Scientists used NASA’s James Webb Space Telescope to image edge-on starburst galaxy Messier 82 and trace its evolutionary history. This Webb and Hubble composite image includes 16.5 million stars (blue-white), dust grains (red-orange), and ionized hydrogen gas (yellow).

Credits:
Image: NASA, ESA, CSA, Adam Smercina (STScI, Tufts), Thomas Williams (University of Manchester); Image Processing: Alyssa Pagan (STScI)

Located 12 million light-years away and undergoing rapid star formation, edge-on spiral galaxy Messier 82 (M82) is a scientifically unique sight to behold, and now NASA’s James Webb Space Telescope has revealed previously unseen details.

M82’s intense star formation, thought to be the result of a galaxy merger, will be a short-lived event in astronomical terms, estimated to last a few hundred million years in its entirety. This temporary phase of extreme star formation relative to the galaxy’s mass, as well as its location in the local universe, are among the factors that make M82, also known as the Cigar galaxy, a one-of-a-kind environment to study.
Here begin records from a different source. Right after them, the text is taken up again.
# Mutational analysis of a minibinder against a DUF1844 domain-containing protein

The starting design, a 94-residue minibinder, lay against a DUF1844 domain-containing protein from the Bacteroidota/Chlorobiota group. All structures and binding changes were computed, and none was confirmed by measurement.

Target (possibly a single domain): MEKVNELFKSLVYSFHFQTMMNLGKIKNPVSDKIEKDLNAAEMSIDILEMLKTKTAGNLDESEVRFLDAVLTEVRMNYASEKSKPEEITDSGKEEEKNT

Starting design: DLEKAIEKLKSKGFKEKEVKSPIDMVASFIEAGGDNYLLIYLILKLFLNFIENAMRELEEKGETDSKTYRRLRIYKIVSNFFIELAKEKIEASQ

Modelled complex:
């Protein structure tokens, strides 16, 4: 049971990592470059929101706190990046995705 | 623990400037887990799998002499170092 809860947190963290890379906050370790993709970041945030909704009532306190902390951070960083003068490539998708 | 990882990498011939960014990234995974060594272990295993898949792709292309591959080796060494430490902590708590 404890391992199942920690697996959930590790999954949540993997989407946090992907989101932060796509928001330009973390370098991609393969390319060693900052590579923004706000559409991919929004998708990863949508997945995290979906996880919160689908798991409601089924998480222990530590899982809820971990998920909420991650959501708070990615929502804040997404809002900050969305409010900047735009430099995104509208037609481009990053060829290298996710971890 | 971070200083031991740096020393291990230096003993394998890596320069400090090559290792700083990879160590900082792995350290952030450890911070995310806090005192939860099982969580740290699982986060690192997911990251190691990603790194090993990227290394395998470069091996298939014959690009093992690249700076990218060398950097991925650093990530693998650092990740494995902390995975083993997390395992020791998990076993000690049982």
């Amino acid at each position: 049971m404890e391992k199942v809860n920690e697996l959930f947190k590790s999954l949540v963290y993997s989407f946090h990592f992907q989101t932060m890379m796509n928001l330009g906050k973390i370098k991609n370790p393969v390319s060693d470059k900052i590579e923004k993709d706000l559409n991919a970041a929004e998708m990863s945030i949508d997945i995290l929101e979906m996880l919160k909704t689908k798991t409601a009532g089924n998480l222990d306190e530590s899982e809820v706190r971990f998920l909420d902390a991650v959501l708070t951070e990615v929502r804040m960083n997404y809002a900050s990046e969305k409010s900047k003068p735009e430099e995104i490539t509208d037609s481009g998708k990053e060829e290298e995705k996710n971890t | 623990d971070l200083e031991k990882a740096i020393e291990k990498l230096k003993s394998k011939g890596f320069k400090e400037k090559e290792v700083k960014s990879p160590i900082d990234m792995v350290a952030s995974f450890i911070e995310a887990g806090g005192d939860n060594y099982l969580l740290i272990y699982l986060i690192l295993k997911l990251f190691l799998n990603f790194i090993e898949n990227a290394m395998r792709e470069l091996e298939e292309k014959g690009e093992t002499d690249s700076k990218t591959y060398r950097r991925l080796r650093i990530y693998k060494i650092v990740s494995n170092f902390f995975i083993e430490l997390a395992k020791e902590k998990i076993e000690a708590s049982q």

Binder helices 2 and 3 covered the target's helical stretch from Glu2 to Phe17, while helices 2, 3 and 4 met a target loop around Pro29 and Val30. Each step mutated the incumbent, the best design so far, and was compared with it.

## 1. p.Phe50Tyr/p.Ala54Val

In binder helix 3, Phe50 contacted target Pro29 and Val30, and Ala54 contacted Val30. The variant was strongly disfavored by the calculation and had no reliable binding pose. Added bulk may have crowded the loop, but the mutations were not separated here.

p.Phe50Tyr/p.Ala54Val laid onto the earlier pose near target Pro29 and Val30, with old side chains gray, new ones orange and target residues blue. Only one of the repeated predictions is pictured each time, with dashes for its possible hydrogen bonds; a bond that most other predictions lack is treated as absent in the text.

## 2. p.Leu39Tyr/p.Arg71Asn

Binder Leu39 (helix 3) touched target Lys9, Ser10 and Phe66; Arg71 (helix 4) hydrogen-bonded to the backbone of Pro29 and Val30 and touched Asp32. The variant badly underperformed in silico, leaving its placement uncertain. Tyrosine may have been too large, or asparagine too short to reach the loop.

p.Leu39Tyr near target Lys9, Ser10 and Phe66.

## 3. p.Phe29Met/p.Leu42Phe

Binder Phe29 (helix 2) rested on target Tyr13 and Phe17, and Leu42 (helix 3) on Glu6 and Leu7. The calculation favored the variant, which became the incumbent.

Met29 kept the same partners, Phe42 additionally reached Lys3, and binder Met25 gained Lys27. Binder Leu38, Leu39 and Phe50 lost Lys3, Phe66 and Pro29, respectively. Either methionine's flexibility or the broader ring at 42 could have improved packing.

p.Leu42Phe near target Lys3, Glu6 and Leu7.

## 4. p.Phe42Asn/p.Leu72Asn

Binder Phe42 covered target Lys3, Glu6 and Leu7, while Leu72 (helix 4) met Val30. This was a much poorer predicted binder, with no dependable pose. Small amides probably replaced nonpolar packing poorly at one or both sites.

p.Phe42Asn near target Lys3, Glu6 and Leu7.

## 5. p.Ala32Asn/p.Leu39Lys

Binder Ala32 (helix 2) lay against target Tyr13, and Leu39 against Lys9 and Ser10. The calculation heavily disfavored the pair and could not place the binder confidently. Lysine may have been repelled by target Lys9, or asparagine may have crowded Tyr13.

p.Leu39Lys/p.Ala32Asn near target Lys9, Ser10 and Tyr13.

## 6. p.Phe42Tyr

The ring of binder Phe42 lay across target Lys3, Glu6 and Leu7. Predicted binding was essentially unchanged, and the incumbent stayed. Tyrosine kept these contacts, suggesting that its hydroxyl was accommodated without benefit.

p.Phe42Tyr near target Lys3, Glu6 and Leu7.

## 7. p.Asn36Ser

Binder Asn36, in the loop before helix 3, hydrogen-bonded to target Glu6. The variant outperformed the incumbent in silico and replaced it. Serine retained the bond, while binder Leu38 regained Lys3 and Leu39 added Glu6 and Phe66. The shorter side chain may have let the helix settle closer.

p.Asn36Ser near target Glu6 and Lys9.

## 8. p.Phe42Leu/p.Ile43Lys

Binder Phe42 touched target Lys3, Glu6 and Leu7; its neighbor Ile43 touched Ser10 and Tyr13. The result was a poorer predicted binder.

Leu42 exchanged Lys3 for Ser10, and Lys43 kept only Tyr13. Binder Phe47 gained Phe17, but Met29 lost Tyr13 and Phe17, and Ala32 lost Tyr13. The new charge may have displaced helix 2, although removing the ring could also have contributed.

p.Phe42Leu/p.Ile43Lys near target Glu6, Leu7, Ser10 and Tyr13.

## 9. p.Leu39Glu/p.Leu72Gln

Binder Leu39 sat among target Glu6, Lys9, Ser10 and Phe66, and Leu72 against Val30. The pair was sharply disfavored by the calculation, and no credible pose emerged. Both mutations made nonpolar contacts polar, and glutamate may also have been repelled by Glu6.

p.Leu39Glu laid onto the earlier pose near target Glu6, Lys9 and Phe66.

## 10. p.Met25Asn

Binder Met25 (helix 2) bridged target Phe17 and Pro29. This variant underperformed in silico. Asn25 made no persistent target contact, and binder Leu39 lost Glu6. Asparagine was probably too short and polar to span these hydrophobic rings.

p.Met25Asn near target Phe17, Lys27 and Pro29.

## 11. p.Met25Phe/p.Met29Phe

Image: M82 Cigar Galaxy (Webb + Hubble) Scientists used NASA’s James Webb Space Telescope to image edge-on starburst galaxy Messier 82 and trace its evolutionary history. This Webb and Hubble composite image includes 16.5 million stars (blue-white), dust grains (red-orange), and ionized hydrogen gas (yellow). Image: NASA, ESA, CSA, Adam Smercina (STScI, Tufts), Thomas Williams (University of Manchester); Image Processing: Alyssa Pagan (STScI)
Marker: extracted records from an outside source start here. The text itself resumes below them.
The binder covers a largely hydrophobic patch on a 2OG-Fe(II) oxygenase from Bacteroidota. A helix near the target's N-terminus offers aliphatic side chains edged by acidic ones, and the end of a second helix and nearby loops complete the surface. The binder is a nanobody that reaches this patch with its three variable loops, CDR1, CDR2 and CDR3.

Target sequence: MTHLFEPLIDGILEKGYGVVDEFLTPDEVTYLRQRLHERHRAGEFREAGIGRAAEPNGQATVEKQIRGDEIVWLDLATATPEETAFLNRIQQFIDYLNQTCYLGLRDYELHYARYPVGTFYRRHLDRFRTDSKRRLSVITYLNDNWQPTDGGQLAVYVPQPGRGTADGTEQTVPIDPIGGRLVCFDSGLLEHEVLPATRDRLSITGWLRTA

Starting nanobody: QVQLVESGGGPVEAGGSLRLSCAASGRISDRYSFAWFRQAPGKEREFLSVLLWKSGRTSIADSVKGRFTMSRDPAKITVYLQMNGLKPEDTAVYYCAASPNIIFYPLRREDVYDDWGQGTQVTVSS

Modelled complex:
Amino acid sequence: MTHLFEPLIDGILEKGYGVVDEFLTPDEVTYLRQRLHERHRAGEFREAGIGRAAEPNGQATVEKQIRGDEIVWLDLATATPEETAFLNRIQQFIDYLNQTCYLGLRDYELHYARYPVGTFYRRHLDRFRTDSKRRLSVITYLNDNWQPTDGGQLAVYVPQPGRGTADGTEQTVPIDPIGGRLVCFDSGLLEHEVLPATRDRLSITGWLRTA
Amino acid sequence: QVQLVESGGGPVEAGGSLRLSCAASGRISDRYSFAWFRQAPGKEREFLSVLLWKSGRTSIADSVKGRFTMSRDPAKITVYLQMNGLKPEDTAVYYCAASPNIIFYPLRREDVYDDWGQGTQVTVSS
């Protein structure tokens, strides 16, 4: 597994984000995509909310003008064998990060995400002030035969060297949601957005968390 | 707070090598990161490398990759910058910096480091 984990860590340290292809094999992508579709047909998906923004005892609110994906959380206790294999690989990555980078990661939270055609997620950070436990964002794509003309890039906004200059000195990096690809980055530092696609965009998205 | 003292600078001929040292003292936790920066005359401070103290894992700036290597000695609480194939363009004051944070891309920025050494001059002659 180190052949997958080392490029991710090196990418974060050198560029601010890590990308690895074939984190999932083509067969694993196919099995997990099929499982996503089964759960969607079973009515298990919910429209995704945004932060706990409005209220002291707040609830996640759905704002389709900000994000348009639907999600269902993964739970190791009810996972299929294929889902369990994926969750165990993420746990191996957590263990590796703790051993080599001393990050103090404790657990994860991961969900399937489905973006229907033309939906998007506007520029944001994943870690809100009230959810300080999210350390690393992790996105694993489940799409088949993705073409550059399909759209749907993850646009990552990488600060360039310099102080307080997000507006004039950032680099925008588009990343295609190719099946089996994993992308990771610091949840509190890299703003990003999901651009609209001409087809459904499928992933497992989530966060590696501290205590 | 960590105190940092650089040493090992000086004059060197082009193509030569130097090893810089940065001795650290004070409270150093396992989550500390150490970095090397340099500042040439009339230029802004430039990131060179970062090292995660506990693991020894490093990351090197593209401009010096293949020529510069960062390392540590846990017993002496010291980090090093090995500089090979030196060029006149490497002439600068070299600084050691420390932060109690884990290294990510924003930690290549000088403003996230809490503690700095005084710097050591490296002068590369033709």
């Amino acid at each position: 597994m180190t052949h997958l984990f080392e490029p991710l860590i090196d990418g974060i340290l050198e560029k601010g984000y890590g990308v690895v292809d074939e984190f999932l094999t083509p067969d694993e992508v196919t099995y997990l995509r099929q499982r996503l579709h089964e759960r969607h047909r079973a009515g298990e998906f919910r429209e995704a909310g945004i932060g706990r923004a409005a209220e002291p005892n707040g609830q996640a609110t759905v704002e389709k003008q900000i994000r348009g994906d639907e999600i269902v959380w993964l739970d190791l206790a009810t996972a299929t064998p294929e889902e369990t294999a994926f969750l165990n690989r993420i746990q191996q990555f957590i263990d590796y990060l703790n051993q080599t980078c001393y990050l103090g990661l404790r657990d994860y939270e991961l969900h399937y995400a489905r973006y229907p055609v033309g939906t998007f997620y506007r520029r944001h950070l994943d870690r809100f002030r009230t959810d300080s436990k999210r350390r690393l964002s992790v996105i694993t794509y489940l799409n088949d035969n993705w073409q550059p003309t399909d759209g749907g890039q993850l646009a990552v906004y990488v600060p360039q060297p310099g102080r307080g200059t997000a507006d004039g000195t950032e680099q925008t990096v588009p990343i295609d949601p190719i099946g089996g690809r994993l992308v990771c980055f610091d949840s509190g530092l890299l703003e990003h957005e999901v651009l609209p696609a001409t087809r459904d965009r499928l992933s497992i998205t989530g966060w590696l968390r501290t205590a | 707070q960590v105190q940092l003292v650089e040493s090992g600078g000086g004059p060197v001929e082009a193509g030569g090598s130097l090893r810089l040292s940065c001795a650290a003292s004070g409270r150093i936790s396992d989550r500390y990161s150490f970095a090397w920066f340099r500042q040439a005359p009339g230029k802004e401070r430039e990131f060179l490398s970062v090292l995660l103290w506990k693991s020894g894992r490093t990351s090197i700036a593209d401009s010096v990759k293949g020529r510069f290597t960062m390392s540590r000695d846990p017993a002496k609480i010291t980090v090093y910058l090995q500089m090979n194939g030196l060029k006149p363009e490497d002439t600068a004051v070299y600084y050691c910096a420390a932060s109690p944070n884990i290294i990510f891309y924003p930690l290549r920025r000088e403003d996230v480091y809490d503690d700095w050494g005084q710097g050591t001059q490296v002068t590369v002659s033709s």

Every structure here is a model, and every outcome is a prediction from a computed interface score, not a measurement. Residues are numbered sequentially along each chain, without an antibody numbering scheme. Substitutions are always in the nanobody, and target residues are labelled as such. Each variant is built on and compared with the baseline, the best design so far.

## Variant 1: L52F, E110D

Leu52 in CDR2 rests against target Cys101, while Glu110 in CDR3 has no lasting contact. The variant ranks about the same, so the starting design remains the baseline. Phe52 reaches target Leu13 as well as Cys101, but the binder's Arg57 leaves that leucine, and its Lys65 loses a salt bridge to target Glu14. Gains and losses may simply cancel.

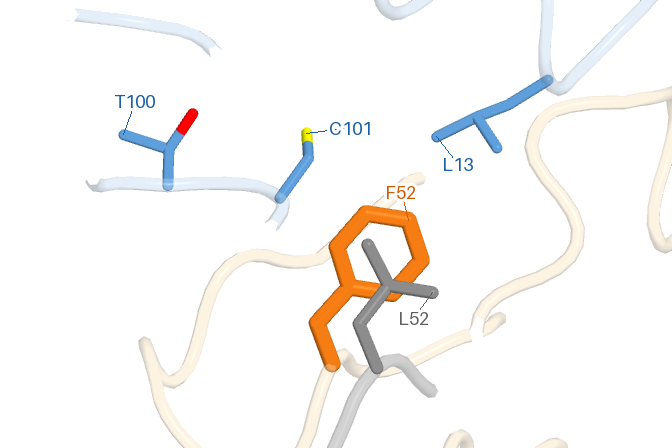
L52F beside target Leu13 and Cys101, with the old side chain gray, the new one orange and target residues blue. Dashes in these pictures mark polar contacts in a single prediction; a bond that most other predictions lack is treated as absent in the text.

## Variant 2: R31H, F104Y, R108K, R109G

A team of astronomers recently completed an imaging survey with the Webb telescope. This program entailed a total of 65 hours of observation time with Webb’s NIRCam (Near-Infrared Camera) instrument and revealed never-seen-before details of the starburst galaxy, including its distended disk structure and millions of individual stars. Webb’s high-resolution imaging, specifically of the main plane of the galactic disk, has unlocked vital information for astronomers as they seek to uncover M82’s formation history. Additionally, the Webb data will help scientists understand the current processes occurring within the starburst galaxy.
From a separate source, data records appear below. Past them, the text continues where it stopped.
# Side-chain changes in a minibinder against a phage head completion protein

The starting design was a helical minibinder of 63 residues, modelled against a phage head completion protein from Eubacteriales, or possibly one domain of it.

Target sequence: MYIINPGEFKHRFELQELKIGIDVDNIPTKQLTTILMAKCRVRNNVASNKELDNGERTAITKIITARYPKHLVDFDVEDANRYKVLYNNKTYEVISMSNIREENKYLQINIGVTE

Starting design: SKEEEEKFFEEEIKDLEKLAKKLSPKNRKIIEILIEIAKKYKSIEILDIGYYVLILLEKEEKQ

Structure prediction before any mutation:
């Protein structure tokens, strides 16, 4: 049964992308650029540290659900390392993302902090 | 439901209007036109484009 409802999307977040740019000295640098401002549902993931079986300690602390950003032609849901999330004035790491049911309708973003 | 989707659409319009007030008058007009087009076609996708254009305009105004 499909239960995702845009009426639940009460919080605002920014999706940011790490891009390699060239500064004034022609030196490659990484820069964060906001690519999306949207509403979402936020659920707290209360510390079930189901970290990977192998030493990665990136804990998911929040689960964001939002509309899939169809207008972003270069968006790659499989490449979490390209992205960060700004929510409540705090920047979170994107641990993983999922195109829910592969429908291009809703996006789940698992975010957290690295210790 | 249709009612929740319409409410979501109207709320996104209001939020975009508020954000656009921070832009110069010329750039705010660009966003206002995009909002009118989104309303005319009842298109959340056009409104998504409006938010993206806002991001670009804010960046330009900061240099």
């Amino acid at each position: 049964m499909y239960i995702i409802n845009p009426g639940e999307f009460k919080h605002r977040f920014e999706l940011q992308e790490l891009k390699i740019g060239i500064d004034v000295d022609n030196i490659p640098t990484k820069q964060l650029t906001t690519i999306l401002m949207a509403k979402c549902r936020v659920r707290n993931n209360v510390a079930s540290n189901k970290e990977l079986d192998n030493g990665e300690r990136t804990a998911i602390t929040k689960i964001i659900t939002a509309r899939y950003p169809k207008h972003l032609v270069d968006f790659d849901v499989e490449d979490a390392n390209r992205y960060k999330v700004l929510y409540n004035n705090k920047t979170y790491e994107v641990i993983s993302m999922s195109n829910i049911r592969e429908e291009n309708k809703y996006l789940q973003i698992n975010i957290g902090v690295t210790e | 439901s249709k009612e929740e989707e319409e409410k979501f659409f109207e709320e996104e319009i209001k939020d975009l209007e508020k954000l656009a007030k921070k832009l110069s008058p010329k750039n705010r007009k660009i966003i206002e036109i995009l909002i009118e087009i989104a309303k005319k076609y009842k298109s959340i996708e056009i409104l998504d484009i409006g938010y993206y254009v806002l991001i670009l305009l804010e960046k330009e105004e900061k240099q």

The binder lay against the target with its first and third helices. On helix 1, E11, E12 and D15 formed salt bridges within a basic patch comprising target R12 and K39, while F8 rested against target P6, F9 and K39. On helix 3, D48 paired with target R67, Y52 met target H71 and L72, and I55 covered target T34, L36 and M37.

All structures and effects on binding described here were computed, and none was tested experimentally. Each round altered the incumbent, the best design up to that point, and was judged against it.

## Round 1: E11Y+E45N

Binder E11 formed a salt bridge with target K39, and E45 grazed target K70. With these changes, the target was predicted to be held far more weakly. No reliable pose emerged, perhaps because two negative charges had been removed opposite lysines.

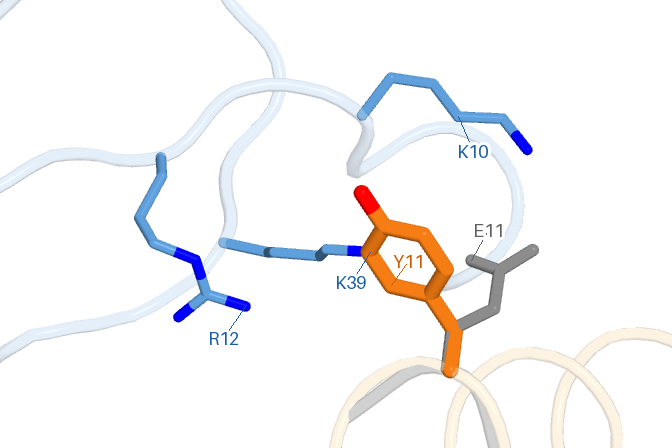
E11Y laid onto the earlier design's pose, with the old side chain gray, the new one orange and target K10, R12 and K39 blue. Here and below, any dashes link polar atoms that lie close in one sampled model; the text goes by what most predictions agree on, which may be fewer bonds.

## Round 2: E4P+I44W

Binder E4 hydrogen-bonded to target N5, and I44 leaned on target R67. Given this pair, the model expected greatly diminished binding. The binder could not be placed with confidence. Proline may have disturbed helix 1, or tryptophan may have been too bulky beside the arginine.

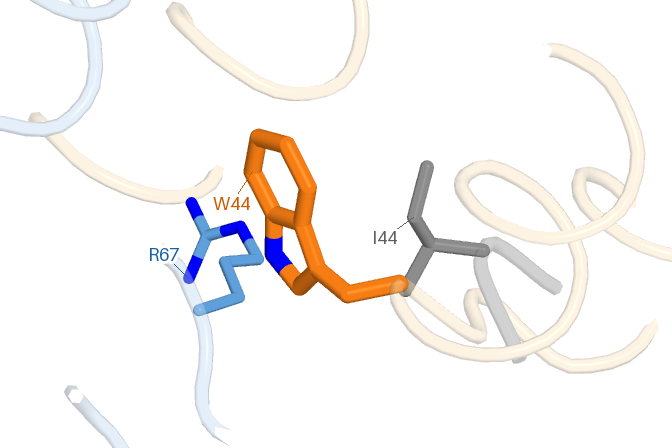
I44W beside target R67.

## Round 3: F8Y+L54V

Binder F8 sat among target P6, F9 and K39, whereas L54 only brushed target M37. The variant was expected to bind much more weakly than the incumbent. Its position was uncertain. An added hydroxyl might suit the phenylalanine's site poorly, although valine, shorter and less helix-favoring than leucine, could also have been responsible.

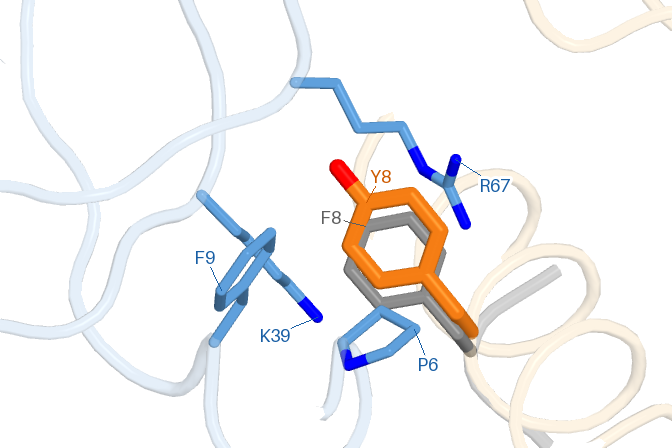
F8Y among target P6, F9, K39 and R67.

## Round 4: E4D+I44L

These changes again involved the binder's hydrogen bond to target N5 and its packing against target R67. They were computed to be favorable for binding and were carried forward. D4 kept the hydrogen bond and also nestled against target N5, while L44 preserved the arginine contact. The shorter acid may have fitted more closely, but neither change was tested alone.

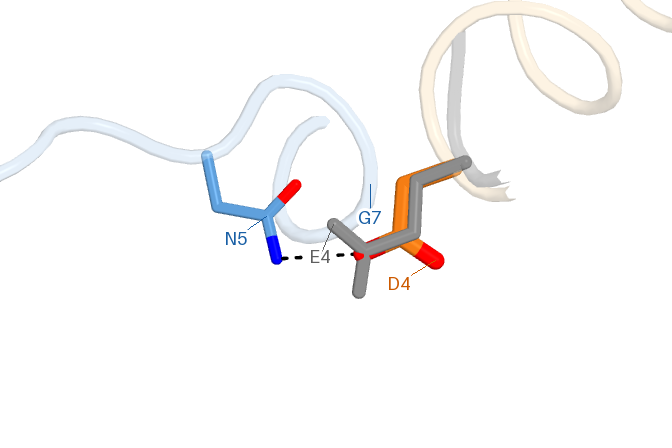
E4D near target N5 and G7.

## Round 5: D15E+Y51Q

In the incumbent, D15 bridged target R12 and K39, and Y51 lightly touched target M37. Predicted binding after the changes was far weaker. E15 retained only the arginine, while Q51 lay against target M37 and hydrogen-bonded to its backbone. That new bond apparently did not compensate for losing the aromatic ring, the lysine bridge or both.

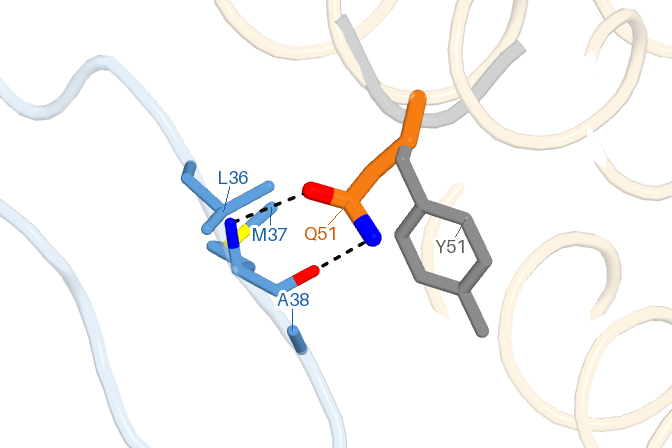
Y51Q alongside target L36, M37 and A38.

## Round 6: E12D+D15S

“M82 is a mess, but it’s a beautiful mess. We don’t fully understand what’s going on, especially concerning its evolutionary history. What could have triggered such an elevated rate of star formation? How long has this galaxy been driving plumes of material away from its center?” said principal investigator Adam Smercina, a NASA Hubble Fellow at the Space Telescope Science Institute in Baltimore, and incoming Assistant Professor at Tufts University in Massachusetts. “M82 is an ideal galaxy evolution laboratory because it has properties that allow us to probe important physical processes, such as how stars form in such environments and how that activity drives outflows. M82 provides a simultaneous window onto many astrophysical questions, in a way that no other galaxy in the local universe can.”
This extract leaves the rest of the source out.